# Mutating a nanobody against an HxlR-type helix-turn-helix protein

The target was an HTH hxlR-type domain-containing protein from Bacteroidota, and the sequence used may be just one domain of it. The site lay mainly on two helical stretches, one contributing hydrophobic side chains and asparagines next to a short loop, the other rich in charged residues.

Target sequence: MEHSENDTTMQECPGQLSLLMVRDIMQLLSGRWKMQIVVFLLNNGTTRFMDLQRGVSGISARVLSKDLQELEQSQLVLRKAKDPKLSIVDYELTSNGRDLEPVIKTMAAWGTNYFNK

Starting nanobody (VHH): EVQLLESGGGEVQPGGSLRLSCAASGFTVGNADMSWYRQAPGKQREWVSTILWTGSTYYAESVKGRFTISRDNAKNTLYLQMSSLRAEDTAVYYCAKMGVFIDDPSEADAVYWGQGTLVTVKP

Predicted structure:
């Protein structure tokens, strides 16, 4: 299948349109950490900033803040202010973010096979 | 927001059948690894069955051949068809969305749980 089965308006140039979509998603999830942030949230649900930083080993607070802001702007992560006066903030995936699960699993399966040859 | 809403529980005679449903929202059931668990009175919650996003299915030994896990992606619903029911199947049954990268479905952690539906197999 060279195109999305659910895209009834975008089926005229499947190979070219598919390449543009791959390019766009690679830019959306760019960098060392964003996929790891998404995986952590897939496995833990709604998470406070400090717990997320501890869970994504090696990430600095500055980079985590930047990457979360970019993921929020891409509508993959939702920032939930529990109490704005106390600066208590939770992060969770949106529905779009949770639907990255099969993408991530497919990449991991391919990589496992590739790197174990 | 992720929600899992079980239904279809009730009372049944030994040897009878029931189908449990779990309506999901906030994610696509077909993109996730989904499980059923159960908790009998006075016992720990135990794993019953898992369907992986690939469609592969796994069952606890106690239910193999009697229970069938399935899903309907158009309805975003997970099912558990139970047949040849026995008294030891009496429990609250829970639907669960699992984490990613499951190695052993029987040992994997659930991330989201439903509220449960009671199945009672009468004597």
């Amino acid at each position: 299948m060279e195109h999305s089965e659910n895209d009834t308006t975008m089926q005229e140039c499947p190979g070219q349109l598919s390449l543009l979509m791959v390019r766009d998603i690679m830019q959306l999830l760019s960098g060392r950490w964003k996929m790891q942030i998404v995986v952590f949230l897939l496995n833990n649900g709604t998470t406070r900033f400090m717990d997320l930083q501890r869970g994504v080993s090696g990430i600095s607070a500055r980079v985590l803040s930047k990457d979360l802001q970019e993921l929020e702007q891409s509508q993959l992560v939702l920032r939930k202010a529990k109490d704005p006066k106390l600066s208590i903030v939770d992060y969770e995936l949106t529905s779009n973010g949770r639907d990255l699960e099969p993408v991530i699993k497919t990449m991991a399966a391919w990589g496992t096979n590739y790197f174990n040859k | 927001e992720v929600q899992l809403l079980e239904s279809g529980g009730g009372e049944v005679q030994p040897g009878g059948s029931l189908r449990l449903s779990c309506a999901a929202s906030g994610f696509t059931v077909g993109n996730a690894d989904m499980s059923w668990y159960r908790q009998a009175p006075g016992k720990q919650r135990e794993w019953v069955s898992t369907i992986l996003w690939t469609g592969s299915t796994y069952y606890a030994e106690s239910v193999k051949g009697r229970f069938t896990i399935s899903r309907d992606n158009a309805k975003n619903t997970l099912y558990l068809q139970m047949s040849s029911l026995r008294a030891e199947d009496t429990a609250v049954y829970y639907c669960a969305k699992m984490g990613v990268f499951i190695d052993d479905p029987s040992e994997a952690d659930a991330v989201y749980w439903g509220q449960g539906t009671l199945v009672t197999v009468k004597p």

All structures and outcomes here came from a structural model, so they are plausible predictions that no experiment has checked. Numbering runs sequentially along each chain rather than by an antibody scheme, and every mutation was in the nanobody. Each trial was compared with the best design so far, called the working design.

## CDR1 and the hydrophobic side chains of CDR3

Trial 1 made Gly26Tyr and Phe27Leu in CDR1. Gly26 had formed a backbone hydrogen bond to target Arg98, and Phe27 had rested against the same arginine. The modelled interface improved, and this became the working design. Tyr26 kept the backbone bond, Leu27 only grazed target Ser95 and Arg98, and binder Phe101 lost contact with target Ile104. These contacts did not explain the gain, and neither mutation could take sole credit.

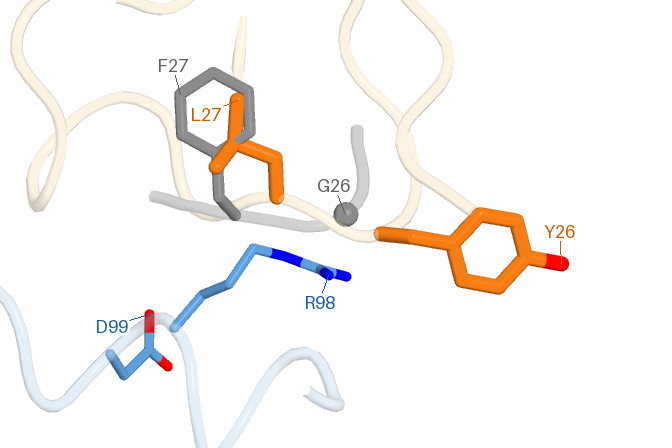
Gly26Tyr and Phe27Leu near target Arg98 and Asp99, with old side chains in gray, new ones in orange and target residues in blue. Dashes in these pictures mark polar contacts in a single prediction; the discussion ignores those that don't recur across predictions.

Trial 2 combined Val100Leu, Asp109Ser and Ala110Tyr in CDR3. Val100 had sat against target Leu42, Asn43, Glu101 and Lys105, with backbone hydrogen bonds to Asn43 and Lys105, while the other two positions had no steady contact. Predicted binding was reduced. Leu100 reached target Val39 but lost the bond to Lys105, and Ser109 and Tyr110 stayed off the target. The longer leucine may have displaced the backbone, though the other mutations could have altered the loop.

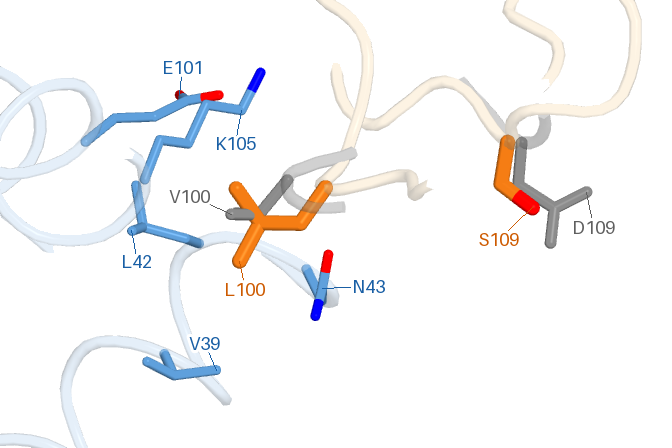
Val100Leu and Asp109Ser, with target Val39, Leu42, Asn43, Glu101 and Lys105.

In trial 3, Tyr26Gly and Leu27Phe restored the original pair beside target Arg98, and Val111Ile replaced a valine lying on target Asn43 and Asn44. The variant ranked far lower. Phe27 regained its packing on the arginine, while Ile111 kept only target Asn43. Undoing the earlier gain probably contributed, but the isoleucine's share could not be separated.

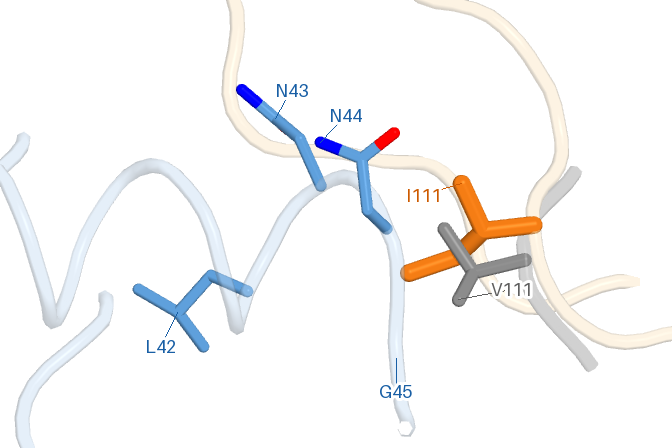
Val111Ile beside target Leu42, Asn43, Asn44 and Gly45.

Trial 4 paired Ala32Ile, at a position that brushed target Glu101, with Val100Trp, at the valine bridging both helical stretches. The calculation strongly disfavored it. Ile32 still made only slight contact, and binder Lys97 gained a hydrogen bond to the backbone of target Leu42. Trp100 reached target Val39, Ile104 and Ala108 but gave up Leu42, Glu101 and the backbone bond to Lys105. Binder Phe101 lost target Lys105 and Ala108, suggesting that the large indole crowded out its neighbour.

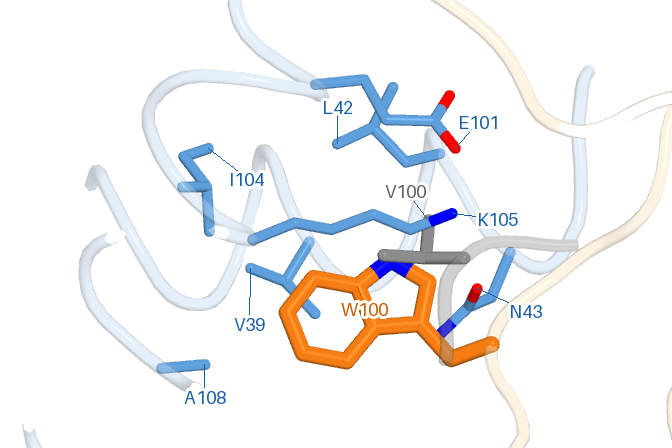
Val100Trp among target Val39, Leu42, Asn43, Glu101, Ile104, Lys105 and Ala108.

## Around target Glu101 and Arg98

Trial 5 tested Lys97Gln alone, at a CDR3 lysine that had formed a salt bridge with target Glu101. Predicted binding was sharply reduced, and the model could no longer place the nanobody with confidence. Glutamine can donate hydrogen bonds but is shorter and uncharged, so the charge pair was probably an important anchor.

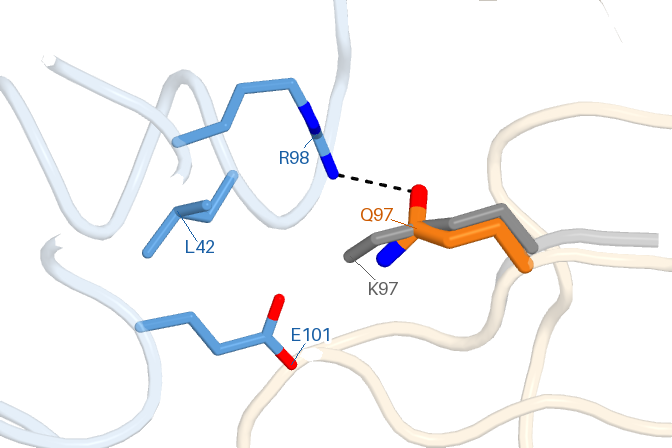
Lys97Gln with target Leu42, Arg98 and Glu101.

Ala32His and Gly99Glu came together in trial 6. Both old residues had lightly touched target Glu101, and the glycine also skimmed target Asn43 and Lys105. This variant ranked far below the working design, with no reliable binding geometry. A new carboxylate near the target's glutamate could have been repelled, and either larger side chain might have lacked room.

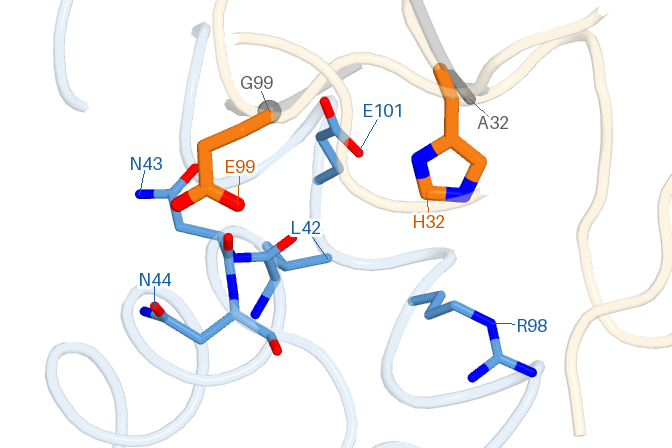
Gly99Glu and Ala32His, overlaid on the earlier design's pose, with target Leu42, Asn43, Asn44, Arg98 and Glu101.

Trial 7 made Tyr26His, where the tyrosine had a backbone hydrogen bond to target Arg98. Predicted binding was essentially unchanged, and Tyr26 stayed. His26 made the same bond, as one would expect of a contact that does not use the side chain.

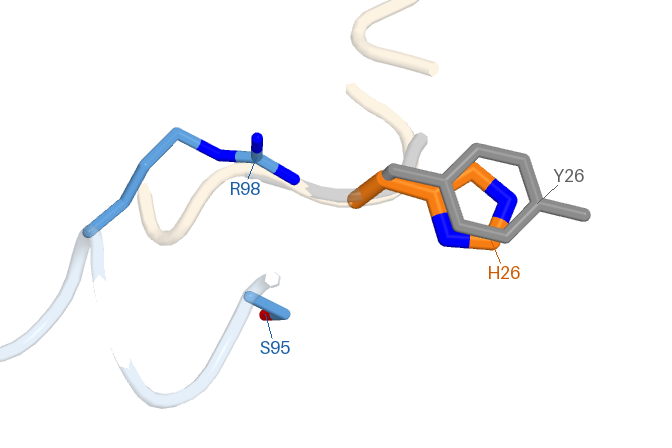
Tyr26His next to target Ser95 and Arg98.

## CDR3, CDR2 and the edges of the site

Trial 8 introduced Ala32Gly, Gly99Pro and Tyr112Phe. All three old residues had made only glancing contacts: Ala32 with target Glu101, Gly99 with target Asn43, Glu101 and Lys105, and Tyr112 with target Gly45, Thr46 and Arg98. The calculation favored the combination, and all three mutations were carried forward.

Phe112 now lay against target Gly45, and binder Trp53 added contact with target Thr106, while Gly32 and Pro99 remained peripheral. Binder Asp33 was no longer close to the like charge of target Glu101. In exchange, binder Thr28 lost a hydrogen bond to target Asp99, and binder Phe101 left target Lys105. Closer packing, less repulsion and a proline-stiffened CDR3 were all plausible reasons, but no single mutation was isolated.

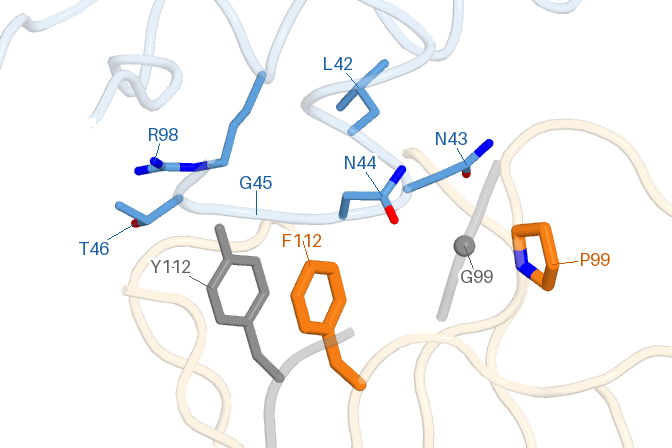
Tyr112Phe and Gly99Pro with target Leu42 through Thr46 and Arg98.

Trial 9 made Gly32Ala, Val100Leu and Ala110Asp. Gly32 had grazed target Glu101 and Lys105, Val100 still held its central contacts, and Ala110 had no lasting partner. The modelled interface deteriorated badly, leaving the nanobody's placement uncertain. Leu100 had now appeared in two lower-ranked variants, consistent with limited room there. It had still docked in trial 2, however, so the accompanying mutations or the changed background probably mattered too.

# # #

**Task objective:** Using the material above, reproduce only the lines that run from the line with "## Around target Glu101 and Arg98" up to and including the line with "## CDR3, CDR2 and the edges of the site", exactly, with the pictures dropped.

**Exercise solution:**
## Around target Glu101 and Arg98

Trial 5 tested Lys97Gln alone, at a CDR3 lysine that had formed a salt bridge with target Glu101. Predicted binding was sharply reduced, and the model could no longer place the nanobody with confidence. Glutamine can donate hydrogen bonds but is shorter and uncharged, so the charge pair was probably an important anchor.

Lys97Gln with target Leu42, Arg98 and Glu101.

Ala32His and Gly99Glu came together in trial 6. Both old residues had lightly touched target Glu101, and the glycine also skimmed target Asn43 and Lys105. This variant ranked far below the working design, with no reliable binding geometry. A new carboxylate near the target's glutamate could have been repelled, and either larger side chain might have lacked room.

Gly99Glu and Ala32His, overlaid on the earlier design's pose, with target Leu42, Asn43, Asn44, Arg98 and Glu101.

Trial 7 made Tyr26His, where the tyrosine had a backbone hydrogen bond to target Arg98. Predicted binding was essentially unchanged, and Tyr26 stayed. His26 made the same bond, as one would expect of a contact that does not use the side chain.

Tyr26His next to target Ser95 and Arg98.

## CDR3, CDR2 and the edges of the site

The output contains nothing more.